**Aim of the exercise**
In the listing that follows, find the line with "2. Problem: How does Y36K+E53N fare?", then copy exactly from it through the line with "6. Problem: What happens with E43I+N53P?", leaving out every picture.

**Material shown**
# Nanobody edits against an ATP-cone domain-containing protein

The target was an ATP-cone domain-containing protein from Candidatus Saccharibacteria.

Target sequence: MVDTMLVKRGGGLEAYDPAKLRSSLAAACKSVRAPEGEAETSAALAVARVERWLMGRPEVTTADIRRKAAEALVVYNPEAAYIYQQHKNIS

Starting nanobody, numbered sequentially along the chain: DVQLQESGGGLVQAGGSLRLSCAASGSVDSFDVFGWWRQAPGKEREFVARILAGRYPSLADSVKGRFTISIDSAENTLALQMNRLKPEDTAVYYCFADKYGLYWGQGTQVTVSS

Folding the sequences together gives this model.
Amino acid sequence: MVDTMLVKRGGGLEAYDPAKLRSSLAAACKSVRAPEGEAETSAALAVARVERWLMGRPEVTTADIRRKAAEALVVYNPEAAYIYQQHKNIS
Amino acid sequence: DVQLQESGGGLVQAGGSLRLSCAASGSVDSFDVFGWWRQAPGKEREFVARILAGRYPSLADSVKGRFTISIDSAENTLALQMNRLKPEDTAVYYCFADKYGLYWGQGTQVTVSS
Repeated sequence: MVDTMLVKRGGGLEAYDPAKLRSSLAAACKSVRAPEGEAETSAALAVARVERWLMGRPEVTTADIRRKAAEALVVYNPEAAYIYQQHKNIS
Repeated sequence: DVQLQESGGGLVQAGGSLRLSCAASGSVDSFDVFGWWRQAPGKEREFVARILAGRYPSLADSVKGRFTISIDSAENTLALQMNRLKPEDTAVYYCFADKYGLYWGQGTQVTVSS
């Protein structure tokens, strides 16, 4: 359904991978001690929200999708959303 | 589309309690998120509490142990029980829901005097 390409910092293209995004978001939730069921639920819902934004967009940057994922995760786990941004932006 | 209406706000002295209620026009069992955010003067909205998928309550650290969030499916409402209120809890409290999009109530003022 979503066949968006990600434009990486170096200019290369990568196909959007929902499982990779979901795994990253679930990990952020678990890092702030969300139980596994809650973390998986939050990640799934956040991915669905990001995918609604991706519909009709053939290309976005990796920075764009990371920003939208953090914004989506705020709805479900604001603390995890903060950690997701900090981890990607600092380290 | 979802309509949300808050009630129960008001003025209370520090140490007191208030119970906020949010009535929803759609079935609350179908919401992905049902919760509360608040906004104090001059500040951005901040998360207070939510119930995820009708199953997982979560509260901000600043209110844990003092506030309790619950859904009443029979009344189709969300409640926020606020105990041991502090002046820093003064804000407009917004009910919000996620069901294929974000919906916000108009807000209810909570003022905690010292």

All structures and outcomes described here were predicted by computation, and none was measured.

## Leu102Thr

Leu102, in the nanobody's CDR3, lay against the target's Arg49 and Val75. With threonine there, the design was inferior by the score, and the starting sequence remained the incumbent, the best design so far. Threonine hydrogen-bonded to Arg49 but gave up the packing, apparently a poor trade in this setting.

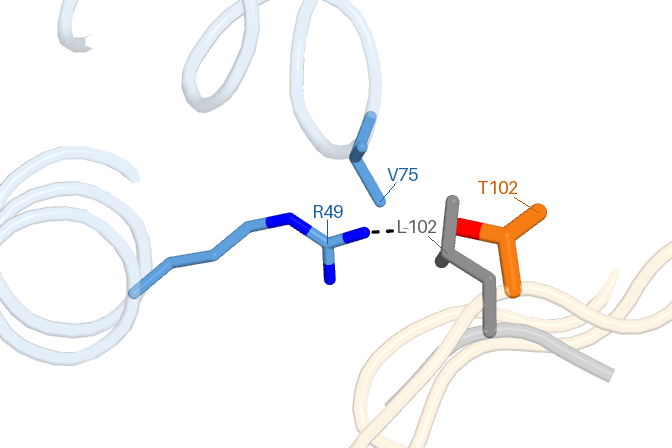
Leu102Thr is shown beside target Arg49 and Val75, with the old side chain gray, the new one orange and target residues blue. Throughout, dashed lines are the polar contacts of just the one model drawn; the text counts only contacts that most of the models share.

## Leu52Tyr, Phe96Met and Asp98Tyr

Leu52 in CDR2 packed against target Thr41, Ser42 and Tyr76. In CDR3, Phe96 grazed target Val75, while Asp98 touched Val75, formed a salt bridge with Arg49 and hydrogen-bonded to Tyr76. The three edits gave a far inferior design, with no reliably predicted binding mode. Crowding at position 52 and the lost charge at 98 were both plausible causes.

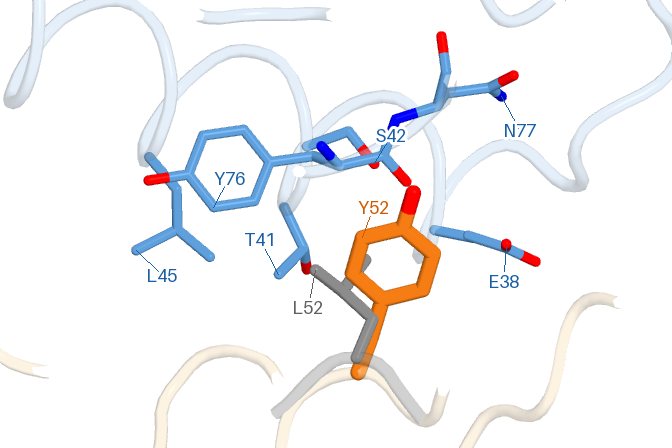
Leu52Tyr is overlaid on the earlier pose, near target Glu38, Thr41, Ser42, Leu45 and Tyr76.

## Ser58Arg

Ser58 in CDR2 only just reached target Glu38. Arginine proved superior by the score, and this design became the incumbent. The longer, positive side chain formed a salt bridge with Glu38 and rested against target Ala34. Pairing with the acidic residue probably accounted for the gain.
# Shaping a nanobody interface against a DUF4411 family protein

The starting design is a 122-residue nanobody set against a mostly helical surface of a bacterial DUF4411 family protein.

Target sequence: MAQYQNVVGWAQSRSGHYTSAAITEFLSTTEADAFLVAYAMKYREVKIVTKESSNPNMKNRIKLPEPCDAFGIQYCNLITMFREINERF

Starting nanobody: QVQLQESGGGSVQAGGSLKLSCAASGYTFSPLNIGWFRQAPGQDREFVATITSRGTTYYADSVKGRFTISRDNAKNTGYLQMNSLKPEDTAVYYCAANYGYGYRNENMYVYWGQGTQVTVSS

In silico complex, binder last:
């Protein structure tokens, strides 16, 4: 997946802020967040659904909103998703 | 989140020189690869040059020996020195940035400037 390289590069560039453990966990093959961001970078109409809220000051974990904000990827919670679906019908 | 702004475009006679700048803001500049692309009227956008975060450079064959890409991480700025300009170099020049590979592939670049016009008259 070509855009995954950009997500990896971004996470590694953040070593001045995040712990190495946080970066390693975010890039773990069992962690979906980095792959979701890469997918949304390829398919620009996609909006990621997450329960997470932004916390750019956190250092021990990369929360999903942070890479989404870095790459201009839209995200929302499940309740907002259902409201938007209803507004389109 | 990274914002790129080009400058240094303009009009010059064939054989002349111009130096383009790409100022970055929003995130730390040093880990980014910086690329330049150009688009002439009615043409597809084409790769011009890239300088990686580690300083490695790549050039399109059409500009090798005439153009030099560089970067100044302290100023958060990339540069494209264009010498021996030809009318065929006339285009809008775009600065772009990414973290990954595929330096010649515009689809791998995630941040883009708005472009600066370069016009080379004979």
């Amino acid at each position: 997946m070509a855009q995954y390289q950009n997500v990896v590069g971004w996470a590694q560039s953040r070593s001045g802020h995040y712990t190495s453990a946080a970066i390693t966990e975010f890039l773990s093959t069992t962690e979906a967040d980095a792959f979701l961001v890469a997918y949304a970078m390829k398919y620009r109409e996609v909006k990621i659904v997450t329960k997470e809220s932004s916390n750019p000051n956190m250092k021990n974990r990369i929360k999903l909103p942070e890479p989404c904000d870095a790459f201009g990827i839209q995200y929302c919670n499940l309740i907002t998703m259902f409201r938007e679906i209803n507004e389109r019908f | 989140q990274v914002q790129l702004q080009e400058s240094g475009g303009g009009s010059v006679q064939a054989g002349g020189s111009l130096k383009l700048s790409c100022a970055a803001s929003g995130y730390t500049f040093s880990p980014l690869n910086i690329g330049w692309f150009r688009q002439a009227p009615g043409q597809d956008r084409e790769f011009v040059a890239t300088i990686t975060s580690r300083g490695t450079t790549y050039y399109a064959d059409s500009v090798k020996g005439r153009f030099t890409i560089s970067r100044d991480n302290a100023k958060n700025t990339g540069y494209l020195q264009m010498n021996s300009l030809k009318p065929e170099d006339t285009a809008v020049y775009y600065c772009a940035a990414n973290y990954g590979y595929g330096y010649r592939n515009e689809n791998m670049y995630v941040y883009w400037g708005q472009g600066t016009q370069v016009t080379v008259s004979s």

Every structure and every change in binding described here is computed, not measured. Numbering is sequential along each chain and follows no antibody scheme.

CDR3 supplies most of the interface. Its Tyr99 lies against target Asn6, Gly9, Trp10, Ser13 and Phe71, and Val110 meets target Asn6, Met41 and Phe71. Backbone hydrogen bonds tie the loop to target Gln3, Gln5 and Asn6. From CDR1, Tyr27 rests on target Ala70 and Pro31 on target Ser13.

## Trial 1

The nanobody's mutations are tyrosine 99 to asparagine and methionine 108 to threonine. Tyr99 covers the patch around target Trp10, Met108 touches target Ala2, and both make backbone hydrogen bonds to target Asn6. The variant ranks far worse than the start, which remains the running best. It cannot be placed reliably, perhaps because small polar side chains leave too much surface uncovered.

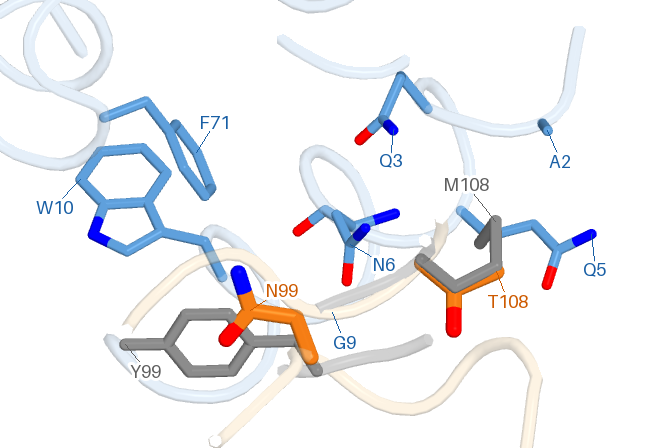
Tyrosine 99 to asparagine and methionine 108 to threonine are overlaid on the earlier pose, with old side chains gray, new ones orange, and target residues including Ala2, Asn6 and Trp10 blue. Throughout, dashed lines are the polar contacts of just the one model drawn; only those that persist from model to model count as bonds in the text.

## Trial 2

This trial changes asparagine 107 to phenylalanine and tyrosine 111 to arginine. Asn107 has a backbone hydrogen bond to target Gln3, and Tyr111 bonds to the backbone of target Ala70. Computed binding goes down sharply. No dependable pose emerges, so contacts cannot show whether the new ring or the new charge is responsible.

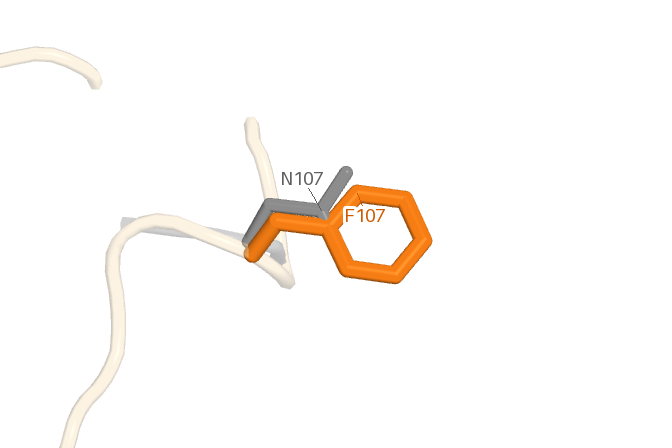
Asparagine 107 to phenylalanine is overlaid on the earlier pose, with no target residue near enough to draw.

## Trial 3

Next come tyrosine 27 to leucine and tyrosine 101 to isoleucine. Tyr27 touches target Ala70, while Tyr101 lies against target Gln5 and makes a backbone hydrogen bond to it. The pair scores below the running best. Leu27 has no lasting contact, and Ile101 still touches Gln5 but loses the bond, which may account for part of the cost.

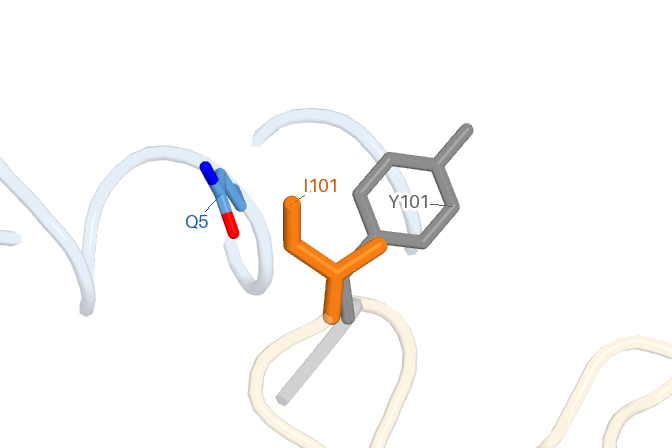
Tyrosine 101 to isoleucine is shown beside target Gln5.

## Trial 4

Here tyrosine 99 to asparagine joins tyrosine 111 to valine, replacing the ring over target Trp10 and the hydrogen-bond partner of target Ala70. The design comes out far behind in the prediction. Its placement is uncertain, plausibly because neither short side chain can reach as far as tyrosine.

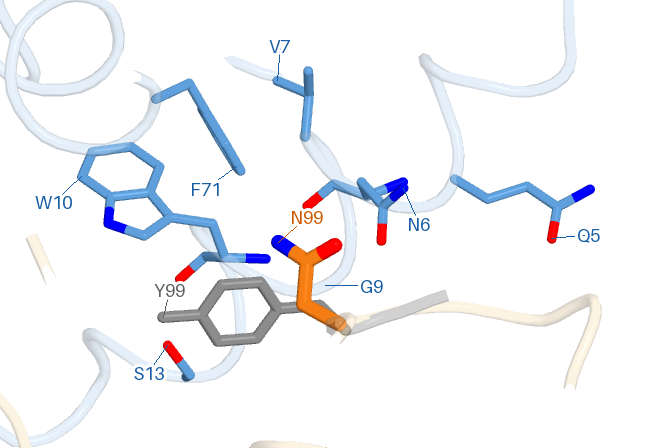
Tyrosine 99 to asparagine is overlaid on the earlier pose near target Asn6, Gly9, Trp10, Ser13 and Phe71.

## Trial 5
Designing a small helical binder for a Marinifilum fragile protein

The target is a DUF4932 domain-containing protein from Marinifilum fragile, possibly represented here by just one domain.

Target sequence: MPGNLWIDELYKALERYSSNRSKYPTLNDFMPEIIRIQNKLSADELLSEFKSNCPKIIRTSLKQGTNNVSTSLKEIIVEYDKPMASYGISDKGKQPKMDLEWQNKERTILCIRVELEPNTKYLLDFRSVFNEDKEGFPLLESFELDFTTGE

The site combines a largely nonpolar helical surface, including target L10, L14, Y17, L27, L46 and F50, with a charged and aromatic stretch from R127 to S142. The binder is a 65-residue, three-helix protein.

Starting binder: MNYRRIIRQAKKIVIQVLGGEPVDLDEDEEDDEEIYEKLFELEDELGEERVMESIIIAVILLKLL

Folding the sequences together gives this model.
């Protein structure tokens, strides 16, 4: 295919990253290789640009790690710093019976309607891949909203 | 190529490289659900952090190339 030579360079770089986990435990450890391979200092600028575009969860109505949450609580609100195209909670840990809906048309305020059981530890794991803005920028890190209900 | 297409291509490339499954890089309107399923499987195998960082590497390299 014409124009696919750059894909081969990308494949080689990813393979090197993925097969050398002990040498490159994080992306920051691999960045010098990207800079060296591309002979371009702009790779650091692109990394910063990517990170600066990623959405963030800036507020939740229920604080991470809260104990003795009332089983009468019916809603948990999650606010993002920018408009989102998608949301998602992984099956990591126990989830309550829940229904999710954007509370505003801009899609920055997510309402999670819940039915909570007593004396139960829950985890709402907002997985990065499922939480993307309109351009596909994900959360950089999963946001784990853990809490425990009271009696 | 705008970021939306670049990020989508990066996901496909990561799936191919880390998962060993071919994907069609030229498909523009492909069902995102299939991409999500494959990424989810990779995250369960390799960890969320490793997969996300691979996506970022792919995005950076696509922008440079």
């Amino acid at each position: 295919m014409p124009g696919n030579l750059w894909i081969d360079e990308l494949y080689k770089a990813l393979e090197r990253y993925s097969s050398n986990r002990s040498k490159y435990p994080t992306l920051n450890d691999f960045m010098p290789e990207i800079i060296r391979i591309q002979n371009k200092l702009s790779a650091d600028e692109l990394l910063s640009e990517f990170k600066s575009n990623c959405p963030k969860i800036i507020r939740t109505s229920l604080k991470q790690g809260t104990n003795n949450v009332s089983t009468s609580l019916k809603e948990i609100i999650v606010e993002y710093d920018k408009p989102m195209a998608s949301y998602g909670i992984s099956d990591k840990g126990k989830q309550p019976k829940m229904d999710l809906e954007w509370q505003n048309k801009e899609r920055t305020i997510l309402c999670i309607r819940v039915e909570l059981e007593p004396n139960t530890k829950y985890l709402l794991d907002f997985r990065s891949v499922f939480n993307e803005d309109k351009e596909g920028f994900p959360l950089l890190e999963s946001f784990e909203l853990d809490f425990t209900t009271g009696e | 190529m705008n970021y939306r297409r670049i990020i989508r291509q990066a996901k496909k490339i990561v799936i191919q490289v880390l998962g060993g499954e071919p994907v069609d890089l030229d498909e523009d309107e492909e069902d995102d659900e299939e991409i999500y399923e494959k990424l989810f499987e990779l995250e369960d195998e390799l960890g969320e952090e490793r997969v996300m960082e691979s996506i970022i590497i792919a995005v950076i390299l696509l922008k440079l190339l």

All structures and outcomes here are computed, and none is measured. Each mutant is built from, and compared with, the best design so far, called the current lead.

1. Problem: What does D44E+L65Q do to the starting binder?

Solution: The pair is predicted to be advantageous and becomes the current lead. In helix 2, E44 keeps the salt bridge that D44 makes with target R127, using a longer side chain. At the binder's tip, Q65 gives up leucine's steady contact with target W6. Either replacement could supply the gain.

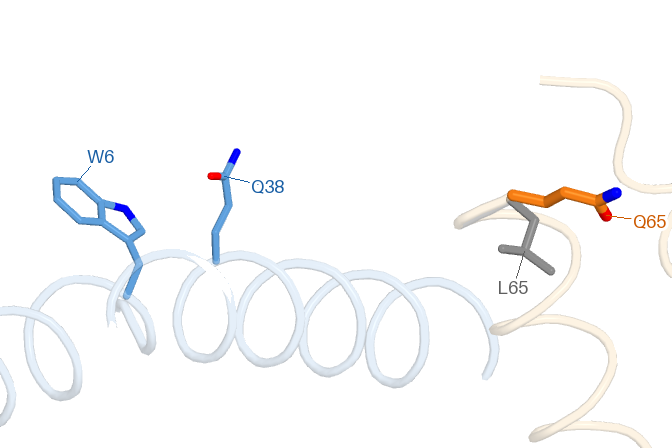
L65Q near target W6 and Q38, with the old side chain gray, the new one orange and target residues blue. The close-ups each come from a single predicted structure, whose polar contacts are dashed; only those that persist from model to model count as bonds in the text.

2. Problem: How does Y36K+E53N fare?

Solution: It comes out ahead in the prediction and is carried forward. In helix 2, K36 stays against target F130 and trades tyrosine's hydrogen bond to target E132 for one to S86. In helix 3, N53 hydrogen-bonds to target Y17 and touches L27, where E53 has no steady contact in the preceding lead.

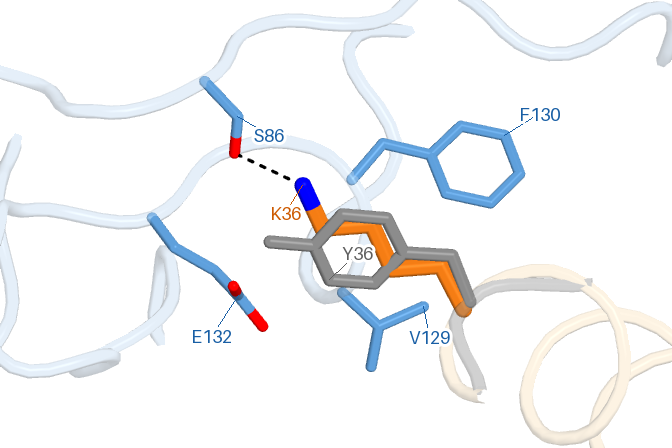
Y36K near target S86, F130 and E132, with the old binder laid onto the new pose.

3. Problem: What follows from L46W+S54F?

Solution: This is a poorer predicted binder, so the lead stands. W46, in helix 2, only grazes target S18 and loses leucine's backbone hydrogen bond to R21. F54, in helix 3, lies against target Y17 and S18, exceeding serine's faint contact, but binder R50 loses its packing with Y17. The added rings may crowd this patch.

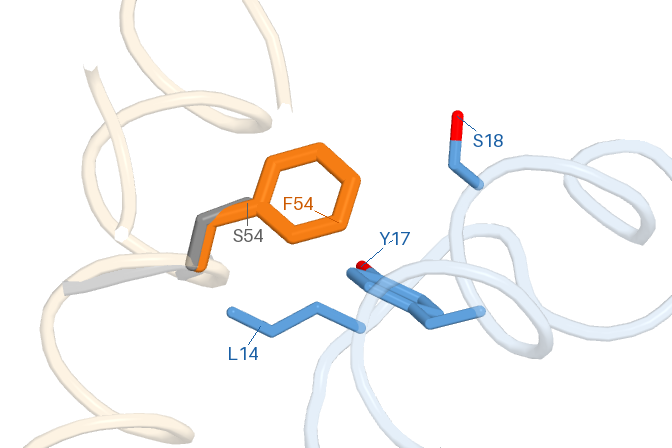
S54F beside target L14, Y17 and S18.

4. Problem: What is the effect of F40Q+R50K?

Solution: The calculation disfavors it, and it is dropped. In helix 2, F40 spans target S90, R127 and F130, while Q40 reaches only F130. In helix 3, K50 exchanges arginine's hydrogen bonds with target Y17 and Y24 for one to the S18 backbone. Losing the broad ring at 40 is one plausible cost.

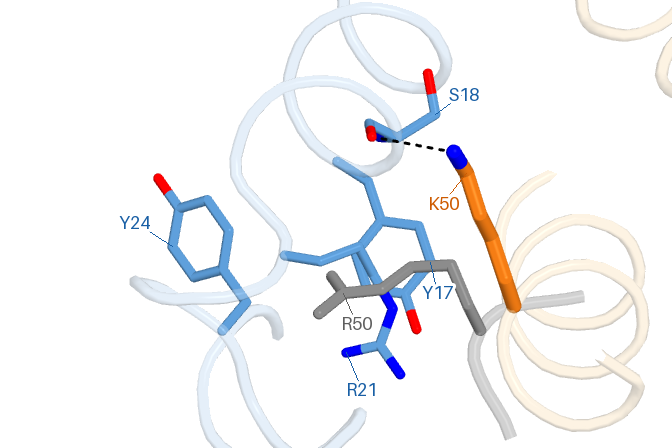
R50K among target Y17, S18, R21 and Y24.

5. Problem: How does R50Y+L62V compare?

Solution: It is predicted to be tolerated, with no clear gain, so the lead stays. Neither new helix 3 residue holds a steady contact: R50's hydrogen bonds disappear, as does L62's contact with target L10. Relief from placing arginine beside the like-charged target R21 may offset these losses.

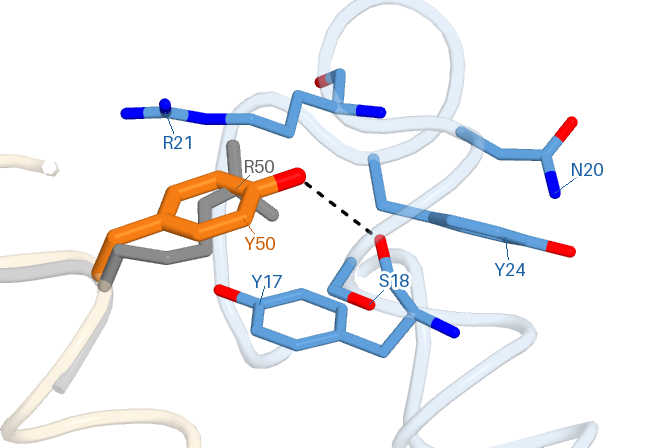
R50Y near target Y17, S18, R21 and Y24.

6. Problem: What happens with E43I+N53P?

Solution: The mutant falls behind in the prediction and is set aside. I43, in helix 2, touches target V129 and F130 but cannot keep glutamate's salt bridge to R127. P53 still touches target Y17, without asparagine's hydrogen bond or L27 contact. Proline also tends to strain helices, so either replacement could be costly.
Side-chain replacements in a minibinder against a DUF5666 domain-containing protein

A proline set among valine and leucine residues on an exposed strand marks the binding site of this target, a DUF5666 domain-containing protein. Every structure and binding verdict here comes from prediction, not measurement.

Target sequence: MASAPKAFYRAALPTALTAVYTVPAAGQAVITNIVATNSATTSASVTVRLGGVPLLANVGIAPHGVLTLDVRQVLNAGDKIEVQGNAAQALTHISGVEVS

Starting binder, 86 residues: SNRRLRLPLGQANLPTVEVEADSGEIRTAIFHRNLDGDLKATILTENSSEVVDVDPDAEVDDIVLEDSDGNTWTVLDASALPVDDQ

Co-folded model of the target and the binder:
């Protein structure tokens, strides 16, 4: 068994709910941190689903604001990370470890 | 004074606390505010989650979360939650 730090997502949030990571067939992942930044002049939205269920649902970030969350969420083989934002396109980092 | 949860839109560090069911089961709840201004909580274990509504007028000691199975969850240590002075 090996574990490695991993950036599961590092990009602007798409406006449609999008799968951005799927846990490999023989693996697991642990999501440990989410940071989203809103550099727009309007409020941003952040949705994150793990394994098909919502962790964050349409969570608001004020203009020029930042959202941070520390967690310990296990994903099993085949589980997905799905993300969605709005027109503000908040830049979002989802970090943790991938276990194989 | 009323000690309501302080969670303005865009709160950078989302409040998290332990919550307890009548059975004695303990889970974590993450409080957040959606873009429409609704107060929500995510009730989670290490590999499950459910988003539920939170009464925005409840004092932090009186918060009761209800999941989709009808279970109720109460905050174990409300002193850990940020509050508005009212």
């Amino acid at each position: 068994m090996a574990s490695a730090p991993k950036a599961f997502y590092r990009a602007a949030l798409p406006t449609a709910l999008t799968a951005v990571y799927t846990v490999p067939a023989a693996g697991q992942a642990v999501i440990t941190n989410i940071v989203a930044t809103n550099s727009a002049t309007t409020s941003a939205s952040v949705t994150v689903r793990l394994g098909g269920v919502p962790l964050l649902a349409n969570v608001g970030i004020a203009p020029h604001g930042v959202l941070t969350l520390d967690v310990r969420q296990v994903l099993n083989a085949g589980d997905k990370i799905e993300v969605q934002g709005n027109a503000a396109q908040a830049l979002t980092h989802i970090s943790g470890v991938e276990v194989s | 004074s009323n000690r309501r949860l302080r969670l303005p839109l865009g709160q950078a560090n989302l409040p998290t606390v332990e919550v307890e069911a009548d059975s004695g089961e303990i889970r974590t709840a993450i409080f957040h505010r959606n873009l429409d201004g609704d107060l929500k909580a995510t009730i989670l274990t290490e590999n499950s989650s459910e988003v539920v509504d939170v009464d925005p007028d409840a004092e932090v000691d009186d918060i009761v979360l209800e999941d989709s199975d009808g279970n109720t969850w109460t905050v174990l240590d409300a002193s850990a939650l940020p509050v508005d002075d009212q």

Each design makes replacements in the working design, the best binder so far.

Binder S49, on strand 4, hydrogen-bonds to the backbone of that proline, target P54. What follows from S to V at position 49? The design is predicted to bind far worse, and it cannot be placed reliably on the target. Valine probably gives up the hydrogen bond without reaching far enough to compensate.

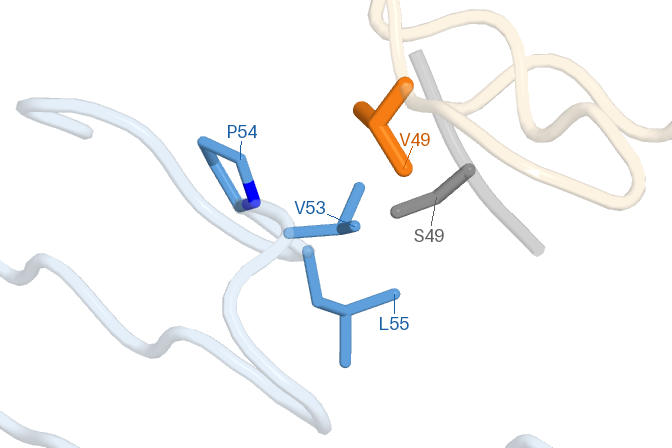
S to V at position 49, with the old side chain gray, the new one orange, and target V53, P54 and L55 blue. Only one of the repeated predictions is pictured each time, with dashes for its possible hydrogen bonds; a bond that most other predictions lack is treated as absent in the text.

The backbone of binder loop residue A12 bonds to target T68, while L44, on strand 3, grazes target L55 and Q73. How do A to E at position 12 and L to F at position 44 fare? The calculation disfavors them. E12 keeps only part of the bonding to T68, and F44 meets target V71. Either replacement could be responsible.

**Answer**
2. Problem: How does Y36K+E53N fare?

Solution: It comes out ahead in the prediction and is carried forward. In helix 2, K36 stays against target F130 and trades tyrosine's hydrogen bond to target E132 for one to S86. In helix 3, N53 hydrogen-bonds to target Y17 and touches L27, where E53 has no steady contact in the preceding lead.

Y36K near target S86, F130 and E132, with the old binder laid onto the new pose.

3. Problem: What follows from L46W+S54F?

Solution: This is a poorer predicted binder, so the lead stands. W46, in helix 2, only grazes target S18 and loses leucine's backbone hydrogen bond to R21. F54, in helix 3, lies against target Y17 and S18, exceeding serine's faint contact, but binder R50 loses its packing with Y17. The added rings may crowd this patch.

S54F beside target L14, Y17 and S18.

4. Problem: What is the effect of F40Q+R50K?

Solution: The calculation disfavors it, and it is dropped. In helix 2, F40 spans target S90, R127 and F130, while Q40 reaches only F130. In helix 3, K50 exchanges arginine's hydrogen bonds with target Y17 and Y24 for one to the S18 backbone. Losing the broad ring at 40 is one plausible cost.

R50K among target Y17, S18, R21 and Y24.

5. Problem: How does R50Y+L62V compare?

Solution: It is predicted to be tolerated, with no clear gain, so the lead stays. Neither new helix 3 residue holds a steady contact: R50's hydrogen bonds disappear, as does L62's contact with target L10. Relief from placing arginine beside the like-charged target R21 may offset these losses.

R50Y near target Y17, S18, R21 and Y24.

6. Problem: What happens with E43I+N53P?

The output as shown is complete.